For a moment, Cas just stood there, and Dean was full of everything from regret to relief, and then he saw Cas’s face break out into a smile. A low chuckle filled the air between them, and then Cas’s blue eyes were looking up at him.
“How about you help me clean up when it’s time, and we’ll see about the ice cream?”
Dean nodded. “Yeah. Yeah, that’s perfect.”

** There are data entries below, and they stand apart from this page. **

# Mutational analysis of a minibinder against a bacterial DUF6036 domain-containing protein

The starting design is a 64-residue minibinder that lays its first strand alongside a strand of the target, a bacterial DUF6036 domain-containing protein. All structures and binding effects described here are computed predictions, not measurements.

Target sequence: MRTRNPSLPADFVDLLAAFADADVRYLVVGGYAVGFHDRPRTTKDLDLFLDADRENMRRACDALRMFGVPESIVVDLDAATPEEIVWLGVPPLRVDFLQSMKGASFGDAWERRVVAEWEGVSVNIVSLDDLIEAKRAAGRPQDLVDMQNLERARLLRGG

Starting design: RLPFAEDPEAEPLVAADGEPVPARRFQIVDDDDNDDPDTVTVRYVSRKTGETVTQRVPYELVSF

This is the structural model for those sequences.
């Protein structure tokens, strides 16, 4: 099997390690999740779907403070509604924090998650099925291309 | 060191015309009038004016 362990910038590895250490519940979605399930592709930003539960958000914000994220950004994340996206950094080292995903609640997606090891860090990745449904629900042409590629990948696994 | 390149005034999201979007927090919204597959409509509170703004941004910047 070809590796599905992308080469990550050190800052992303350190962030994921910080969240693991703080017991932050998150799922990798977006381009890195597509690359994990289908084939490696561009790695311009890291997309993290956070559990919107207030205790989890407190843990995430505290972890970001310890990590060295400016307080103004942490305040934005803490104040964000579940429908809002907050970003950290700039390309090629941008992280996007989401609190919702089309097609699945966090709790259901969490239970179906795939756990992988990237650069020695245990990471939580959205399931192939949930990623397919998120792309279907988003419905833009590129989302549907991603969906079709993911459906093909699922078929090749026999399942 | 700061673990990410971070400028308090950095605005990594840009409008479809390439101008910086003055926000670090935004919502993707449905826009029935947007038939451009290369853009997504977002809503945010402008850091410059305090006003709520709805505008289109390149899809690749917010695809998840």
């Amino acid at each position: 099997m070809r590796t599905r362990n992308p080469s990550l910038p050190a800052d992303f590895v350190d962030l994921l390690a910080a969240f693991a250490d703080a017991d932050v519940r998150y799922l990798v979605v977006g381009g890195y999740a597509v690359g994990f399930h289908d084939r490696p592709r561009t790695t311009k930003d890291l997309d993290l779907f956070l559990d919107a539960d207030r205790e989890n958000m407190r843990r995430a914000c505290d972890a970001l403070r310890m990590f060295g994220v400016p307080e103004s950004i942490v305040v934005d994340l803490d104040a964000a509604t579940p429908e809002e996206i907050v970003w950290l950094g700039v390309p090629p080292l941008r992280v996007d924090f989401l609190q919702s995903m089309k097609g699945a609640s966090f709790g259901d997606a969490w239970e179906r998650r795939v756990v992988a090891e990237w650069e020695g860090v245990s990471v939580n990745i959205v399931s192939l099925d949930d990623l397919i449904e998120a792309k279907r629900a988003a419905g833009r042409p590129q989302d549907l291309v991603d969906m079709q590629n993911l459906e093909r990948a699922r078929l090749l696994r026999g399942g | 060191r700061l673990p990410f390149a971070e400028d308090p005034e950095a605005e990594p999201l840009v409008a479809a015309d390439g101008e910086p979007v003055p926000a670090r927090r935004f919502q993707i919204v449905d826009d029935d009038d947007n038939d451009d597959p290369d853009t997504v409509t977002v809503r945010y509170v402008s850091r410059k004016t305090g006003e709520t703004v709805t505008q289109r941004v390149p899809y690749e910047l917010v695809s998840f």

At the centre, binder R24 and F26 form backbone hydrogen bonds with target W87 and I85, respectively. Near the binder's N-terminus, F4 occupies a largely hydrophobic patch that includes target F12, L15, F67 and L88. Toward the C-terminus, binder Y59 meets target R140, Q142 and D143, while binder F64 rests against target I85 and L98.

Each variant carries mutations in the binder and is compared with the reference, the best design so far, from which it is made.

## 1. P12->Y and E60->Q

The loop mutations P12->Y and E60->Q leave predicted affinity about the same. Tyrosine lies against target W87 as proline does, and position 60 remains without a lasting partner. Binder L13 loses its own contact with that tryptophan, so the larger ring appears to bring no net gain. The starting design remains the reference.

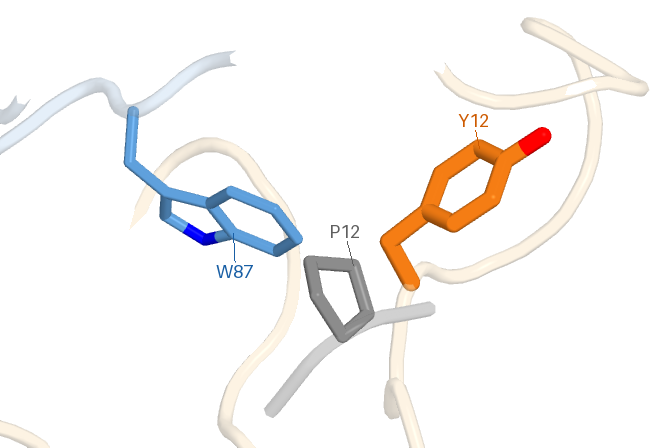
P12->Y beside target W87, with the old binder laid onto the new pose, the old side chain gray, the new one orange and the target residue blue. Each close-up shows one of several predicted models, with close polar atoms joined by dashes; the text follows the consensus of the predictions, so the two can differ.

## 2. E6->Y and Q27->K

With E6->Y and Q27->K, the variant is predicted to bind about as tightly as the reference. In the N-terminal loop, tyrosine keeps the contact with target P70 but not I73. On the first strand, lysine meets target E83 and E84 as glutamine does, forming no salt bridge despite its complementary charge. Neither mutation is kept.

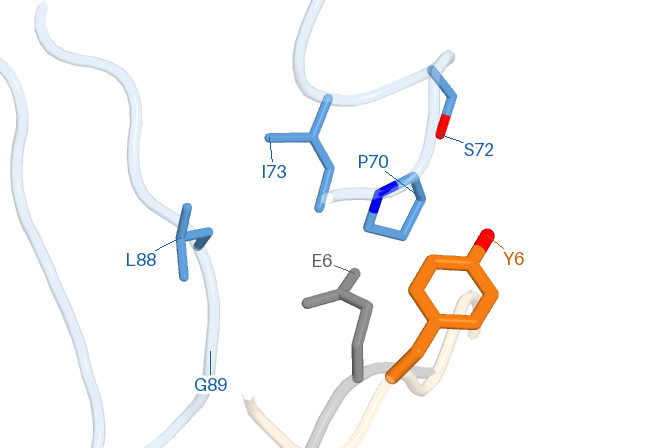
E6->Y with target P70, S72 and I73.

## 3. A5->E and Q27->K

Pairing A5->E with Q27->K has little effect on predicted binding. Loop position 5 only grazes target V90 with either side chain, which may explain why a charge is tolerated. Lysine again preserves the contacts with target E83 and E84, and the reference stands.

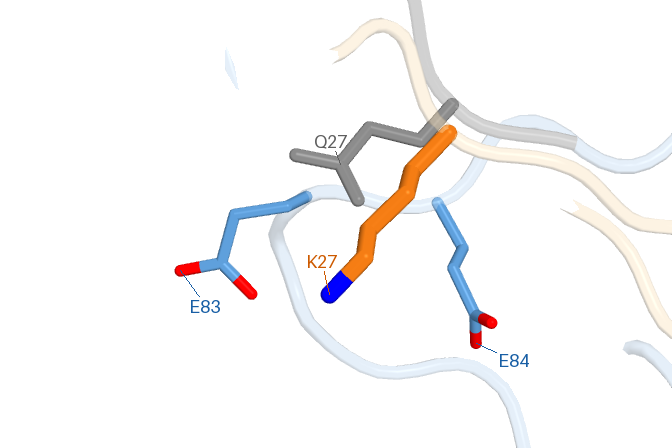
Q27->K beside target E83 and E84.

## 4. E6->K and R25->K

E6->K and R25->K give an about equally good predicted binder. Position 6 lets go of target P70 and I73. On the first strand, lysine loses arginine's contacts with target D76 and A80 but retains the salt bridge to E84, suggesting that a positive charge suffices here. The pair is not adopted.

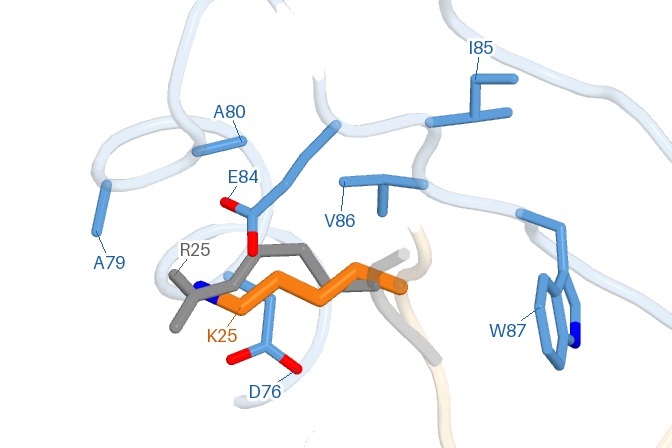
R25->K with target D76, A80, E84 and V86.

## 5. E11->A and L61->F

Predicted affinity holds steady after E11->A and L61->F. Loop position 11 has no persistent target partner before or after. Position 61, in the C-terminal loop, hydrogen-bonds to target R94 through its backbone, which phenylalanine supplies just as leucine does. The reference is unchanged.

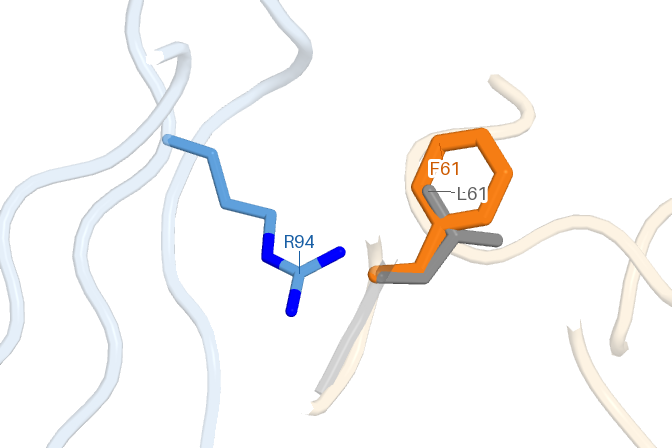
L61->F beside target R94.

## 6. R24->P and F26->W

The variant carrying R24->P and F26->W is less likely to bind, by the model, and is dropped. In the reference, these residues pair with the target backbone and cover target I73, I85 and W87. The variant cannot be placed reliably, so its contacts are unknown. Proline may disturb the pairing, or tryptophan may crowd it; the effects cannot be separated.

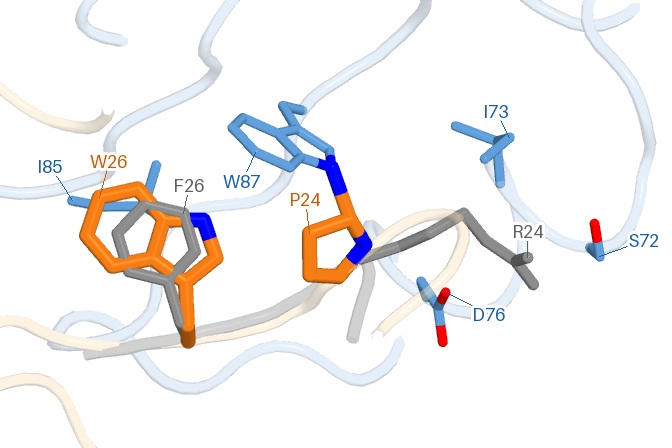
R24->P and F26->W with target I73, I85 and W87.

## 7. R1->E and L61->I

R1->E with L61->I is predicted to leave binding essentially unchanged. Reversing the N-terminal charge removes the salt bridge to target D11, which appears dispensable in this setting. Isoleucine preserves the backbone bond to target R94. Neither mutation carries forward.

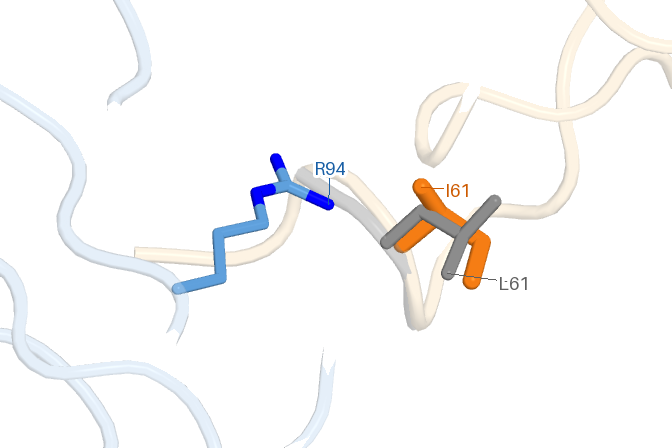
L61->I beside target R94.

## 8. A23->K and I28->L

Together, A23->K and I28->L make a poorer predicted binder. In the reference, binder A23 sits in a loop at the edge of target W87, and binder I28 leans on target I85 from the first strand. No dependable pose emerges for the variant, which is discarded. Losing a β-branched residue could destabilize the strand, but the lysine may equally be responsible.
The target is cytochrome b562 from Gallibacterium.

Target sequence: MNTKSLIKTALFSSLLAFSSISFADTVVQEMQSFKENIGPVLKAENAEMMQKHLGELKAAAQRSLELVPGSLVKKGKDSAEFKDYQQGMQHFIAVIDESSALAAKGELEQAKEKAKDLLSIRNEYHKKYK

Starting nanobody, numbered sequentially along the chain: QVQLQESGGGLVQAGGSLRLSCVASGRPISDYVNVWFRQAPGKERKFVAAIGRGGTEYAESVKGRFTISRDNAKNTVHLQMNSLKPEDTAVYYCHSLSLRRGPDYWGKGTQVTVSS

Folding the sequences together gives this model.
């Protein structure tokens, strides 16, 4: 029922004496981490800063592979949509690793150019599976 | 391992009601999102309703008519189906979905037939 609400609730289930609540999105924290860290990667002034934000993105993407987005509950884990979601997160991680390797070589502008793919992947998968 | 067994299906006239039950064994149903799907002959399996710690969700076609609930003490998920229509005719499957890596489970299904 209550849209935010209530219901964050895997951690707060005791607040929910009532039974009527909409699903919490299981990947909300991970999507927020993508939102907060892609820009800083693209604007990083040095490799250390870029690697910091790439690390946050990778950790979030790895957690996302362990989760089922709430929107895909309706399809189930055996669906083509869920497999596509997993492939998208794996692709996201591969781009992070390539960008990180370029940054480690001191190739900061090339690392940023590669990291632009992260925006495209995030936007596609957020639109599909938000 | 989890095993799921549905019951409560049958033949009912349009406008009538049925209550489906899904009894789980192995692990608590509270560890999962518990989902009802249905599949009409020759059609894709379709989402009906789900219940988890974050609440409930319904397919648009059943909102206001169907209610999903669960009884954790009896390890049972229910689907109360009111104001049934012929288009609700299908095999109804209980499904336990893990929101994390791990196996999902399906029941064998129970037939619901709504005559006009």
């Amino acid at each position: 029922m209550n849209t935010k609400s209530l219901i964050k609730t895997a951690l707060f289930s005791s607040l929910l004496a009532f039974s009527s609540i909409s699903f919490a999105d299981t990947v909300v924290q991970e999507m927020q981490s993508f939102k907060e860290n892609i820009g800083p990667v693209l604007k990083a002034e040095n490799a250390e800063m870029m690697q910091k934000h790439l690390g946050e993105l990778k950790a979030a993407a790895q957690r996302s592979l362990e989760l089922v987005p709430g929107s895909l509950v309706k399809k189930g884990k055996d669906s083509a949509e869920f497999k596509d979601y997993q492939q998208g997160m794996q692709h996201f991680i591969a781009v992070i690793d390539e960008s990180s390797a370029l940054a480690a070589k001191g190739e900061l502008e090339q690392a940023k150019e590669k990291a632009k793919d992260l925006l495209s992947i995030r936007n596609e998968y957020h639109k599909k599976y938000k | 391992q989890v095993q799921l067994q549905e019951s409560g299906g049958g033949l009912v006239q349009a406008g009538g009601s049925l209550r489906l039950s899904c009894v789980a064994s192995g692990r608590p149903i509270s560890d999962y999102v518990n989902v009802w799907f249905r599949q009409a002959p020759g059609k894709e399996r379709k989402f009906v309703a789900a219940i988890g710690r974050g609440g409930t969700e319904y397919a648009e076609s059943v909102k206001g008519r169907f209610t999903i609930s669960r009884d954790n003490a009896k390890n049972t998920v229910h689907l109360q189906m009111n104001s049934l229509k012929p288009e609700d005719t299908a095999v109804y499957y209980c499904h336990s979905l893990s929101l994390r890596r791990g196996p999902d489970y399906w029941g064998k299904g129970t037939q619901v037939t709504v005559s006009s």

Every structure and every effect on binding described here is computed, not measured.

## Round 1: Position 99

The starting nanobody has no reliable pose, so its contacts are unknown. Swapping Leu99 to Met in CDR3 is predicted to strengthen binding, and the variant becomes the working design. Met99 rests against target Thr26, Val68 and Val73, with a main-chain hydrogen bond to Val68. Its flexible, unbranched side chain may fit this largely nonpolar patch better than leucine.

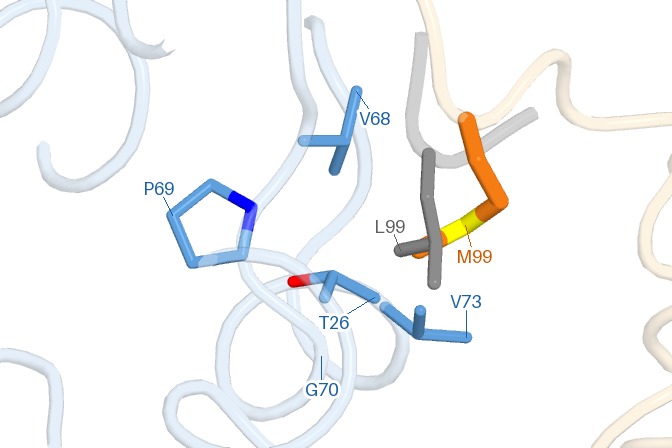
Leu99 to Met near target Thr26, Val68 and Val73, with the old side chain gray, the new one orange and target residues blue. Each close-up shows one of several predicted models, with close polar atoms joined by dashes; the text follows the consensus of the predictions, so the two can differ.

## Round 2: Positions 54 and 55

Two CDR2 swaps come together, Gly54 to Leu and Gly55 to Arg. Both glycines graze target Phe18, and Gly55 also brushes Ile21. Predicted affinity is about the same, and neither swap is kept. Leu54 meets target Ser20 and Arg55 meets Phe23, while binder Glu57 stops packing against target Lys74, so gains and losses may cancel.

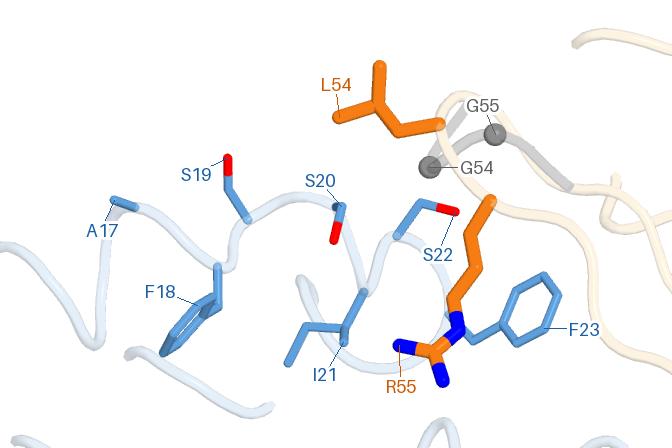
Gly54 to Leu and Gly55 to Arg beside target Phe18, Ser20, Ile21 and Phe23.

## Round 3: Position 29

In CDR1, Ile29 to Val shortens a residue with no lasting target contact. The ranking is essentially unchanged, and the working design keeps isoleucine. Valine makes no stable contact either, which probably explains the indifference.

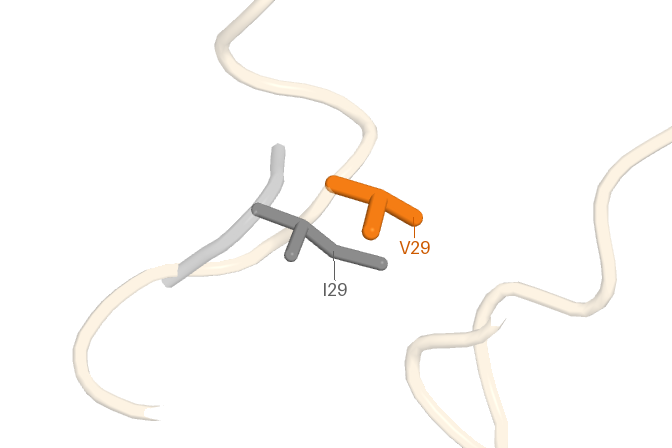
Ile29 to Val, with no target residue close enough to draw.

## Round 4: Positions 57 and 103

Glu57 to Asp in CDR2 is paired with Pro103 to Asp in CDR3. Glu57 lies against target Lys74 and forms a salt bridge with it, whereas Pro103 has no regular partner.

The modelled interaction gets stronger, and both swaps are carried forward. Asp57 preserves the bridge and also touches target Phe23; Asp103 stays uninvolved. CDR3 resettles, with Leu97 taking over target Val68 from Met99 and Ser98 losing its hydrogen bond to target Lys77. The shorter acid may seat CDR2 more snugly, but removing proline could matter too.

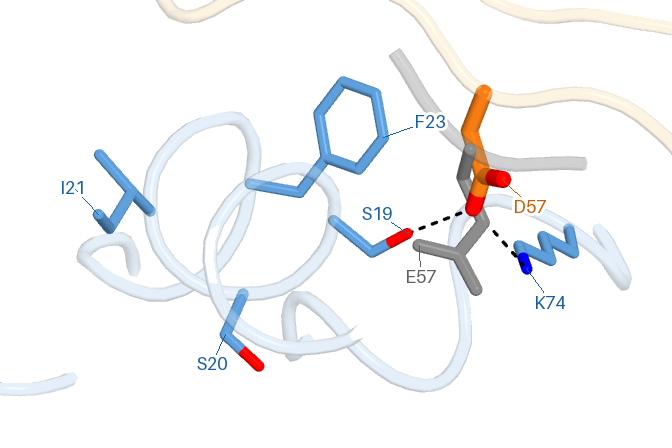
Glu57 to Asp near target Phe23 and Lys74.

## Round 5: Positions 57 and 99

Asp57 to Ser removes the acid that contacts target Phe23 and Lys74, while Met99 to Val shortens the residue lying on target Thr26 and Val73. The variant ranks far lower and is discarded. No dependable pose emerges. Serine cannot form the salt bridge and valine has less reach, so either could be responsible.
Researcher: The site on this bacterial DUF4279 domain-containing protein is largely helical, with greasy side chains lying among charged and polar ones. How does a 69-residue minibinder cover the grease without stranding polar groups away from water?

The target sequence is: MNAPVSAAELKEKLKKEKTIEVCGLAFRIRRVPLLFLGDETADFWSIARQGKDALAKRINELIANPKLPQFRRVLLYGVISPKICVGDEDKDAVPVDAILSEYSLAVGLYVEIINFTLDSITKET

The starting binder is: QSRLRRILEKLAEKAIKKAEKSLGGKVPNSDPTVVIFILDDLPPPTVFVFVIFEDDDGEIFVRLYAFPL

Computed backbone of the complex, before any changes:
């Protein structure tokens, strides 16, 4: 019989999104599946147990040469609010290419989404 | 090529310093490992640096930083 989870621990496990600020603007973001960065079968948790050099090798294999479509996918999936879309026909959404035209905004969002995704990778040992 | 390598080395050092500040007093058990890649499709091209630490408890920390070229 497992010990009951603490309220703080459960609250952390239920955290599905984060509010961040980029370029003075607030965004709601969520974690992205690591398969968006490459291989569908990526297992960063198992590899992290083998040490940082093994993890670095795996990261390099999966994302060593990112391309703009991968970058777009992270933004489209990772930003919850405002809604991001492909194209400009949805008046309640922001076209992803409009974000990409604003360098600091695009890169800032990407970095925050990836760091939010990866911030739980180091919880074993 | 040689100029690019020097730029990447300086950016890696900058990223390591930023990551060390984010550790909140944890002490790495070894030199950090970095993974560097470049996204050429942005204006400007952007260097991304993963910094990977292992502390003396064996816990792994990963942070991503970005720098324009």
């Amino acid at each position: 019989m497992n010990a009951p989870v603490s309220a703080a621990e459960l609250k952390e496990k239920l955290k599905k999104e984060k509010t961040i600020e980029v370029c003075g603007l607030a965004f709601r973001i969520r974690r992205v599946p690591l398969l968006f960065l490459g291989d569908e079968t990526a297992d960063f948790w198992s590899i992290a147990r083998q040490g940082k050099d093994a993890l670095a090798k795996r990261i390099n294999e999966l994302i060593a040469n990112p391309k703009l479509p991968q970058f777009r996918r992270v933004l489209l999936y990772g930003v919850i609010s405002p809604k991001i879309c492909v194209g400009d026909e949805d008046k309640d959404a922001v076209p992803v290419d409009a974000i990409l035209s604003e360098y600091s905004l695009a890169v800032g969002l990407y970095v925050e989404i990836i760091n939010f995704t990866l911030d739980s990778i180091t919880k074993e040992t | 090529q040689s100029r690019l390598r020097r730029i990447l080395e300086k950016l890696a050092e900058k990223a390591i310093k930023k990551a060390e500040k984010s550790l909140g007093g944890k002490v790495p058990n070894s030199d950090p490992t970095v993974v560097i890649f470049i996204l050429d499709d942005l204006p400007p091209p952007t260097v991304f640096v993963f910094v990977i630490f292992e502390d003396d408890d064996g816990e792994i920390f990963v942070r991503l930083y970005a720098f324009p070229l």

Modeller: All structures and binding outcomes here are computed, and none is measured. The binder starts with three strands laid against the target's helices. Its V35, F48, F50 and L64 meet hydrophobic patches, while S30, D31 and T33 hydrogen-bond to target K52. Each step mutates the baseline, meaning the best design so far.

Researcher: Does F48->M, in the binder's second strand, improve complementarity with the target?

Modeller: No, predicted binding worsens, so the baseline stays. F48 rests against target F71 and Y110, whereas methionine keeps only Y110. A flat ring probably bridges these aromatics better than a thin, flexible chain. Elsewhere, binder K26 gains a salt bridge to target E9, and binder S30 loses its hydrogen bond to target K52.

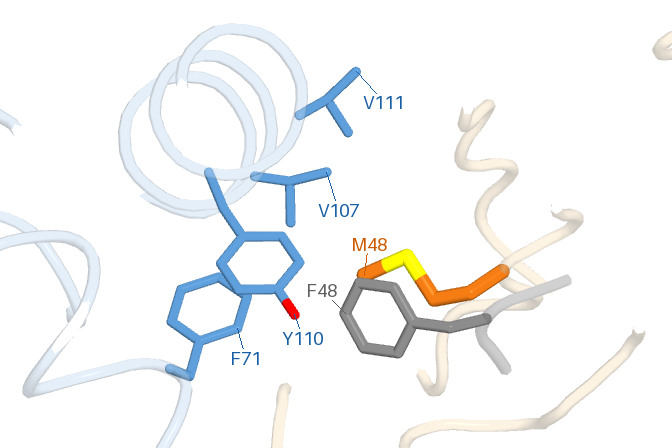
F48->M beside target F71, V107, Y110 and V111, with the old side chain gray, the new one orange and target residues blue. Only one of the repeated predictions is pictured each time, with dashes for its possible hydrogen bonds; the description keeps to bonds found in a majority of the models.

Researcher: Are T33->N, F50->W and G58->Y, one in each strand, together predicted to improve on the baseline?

And for the first time in a long time, everything actually felt like it really was perfect.
Notes:
ending this was a challenge of its own, really. i feel like their feelings were so in depth that it could have honestly went longer than four parts, but it was a good thing for me to limit myself! i wanted to see if i could do development in such a short amount of time and words. i loved writing this so much and i hope you loved reading it! much more destiel to come, i love writing for them.